Dataset excerpts:

____

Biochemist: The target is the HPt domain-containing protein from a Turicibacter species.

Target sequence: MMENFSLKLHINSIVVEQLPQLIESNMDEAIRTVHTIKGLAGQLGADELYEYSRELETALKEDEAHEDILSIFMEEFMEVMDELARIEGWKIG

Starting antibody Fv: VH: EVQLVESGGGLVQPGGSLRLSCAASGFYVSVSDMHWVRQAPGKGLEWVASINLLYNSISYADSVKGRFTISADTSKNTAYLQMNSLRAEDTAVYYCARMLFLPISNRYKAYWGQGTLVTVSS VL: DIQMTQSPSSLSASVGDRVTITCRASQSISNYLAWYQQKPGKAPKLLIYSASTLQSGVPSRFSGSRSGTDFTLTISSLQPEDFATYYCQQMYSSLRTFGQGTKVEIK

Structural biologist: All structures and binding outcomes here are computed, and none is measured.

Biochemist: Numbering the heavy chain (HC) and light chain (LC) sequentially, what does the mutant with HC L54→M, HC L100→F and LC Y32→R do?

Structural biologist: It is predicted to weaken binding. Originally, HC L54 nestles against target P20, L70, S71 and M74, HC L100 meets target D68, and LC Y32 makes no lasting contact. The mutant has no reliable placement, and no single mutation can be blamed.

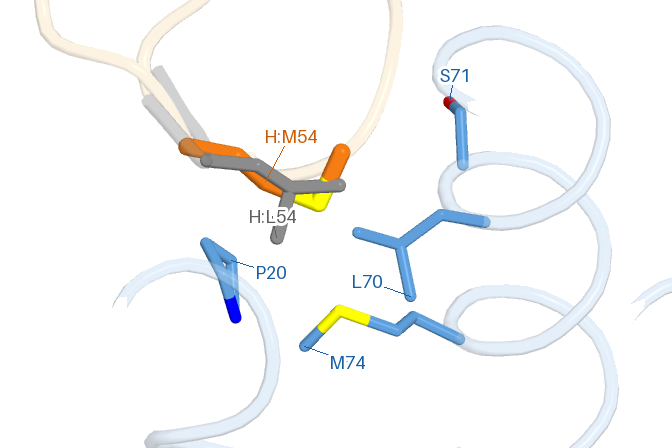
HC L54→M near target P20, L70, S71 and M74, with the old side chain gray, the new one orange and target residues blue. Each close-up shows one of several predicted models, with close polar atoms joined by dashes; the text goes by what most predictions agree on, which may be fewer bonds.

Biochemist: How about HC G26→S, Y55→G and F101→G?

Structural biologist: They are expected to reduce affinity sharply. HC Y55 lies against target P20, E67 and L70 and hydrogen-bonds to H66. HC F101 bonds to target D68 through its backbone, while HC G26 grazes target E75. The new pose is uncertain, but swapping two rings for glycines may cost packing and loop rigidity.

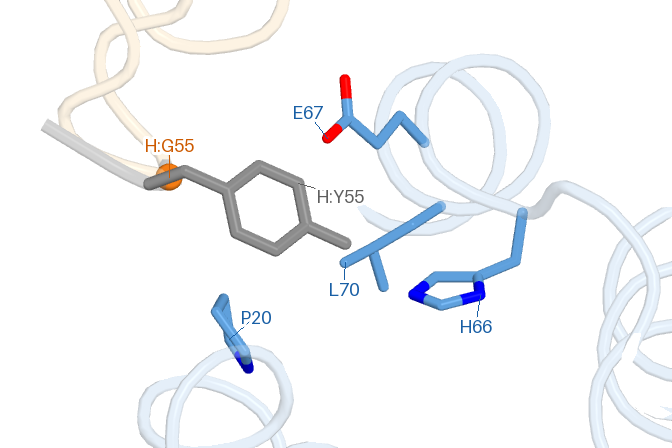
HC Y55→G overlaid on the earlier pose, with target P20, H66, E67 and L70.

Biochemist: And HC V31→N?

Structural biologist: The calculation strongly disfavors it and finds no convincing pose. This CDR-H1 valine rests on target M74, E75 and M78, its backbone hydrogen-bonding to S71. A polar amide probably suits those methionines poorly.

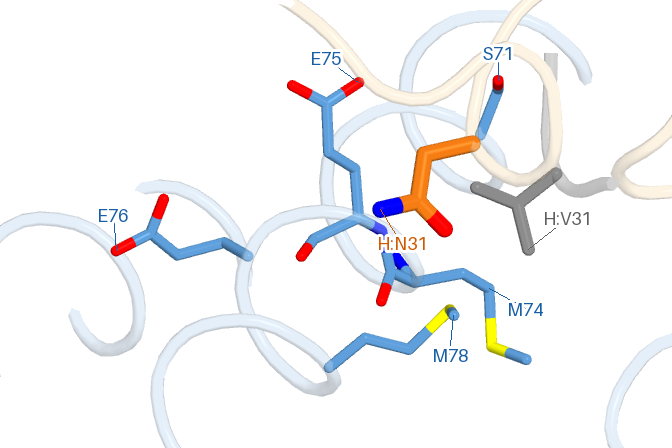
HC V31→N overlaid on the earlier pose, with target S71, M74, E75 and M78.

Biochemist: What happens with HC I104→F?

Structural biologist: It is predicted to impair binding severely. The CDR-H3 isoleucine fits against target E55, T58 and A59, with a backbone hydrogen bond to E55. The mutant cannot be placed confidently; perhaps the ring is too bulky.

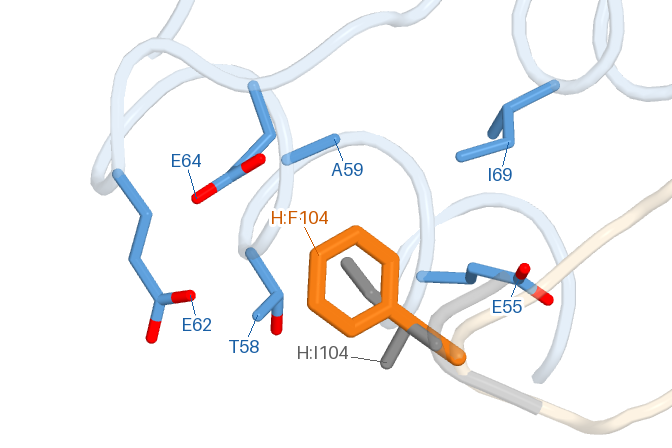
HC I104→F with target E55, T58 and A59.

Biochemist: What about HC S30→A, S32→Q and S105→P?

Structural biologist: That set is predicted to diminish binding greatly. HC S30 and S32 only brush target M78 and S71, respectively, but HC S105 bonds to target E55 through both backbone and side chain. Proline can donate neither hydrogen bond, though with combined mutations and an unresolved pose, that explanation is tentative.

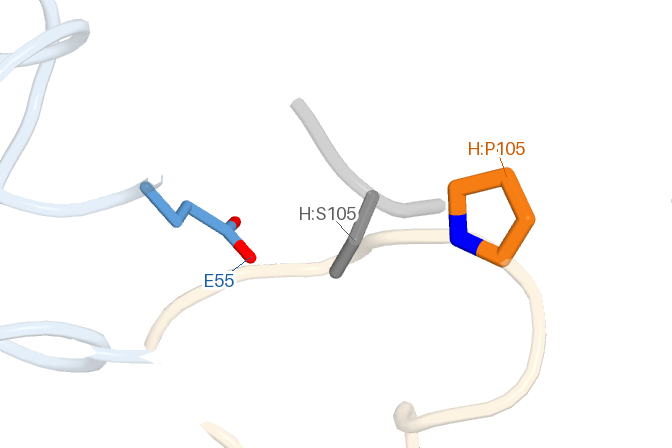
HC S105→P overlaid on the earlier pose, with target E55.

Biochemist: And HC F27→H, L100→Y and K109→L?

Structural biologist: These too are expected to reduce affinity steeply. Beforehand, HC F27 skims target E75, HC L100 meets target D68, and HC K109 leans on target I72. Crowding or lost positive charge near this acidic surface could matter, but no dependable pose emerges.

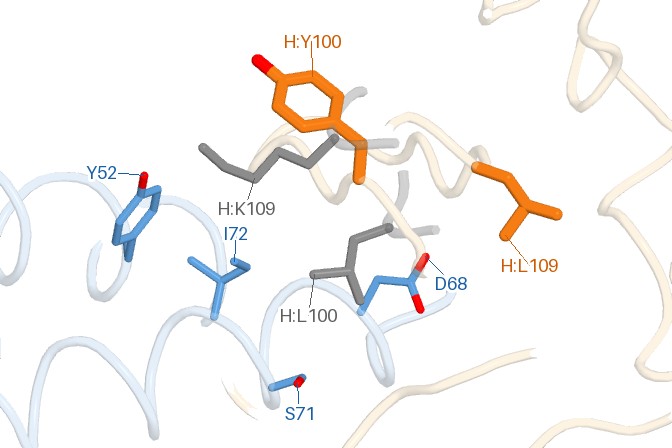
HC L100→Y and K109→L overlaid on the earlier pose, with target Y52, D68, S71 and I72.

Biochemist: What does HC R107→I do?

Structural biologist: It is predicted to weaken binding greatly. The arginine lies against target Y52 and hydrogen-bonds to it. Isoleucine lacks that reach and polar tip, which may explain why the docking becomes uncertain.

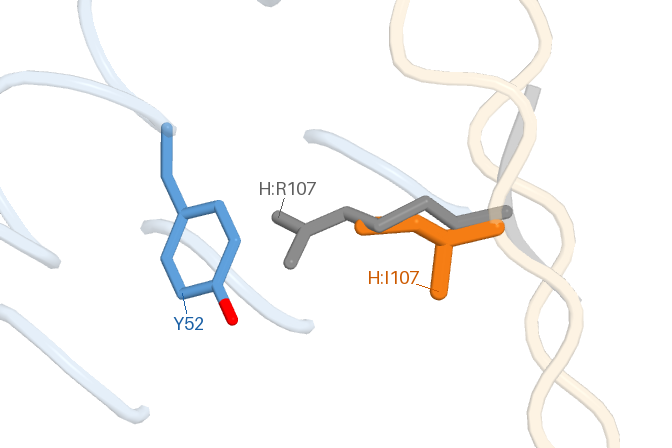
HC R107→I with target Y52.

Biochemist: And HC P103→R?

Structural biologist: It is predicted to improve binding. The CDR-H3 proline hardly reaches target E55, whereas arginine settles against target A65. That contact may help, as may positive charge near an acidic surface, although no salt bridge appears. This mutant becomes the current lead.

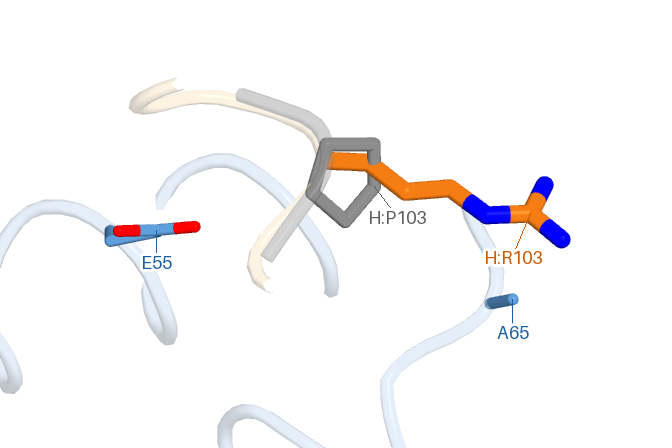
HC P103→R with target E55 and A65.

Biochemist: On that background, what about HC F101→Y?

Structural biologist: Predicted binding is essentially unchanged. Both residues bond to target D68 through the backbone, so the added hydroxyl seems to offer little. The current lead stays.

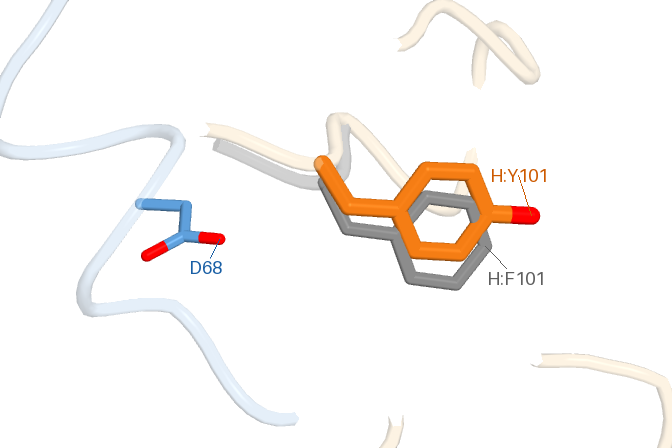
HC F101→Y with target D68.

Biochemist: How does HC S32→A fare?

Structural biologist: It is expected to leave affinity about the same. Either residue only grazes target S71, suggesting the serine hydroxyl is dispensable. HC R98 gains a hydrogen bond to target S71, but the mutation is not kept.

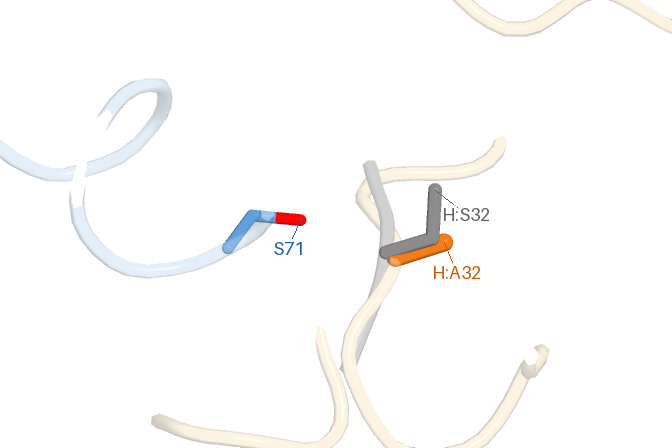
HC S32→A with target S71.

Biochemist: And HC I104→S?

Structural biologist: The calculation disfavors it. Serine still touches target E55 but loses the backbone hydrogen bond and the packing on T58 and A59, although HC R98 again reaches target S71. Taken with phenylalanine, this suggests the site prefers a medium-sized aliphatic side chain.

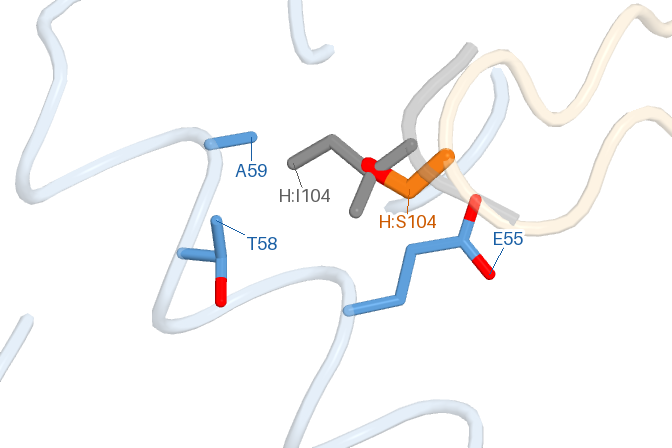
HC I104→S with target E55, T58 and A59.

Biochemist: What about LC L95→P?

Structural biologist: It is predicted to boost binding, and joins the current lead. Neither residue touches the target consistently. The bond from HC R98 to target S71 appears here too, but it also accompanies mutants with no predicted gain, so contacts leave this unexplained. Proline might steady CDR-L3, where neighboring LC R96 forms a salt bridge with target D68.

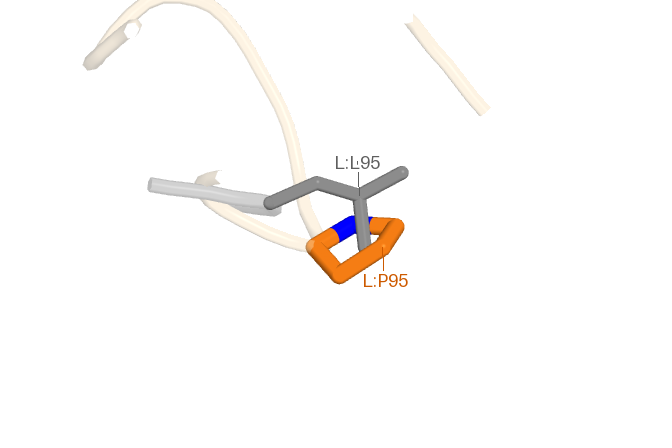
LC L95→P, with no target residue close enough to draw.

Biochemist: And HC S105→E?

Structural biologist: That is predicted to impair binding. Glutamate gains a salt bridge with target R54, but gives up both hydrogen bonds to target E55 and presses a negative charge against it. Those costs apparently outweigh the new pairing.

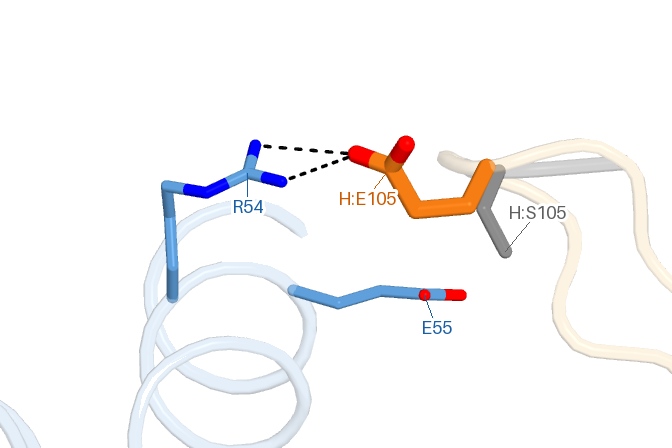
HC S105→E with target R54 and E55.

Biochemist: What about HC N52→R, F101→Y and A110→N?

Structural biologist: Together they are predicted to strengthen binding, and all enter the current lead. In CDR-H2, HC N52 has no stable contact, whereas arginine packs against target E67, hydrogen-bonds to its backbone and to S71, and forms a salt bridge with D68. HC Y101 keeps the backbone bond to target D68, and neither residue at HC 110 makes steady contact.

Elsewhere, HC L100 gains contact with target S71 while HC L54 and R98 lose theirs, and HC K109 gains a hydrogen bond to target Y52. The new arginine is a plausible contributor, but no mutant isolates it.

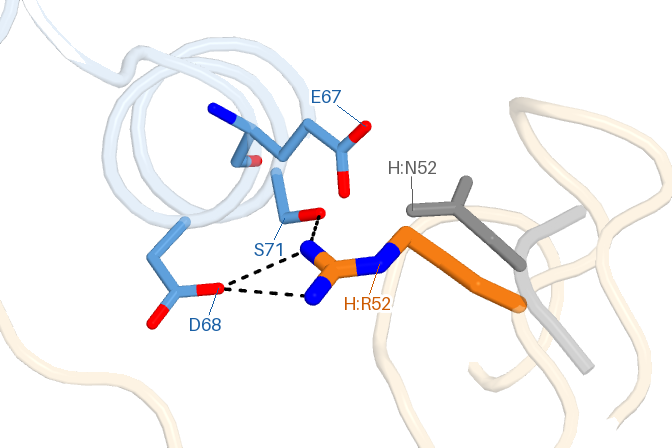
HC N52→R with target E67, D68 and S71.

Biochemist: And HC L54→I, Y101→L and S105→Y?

____

The task: If a line in the material contains the word "does", copy that line.

Reply to the exercise:
Biochemist: Numbering the heavy chain (HC) and light chain (LC) sequentially, what does the mutant with HC L54→M, HC L100→F and LC Y32→R do?
Biochemist: What does HC R107→I do?
Biochemist: How does HC S32→A fare?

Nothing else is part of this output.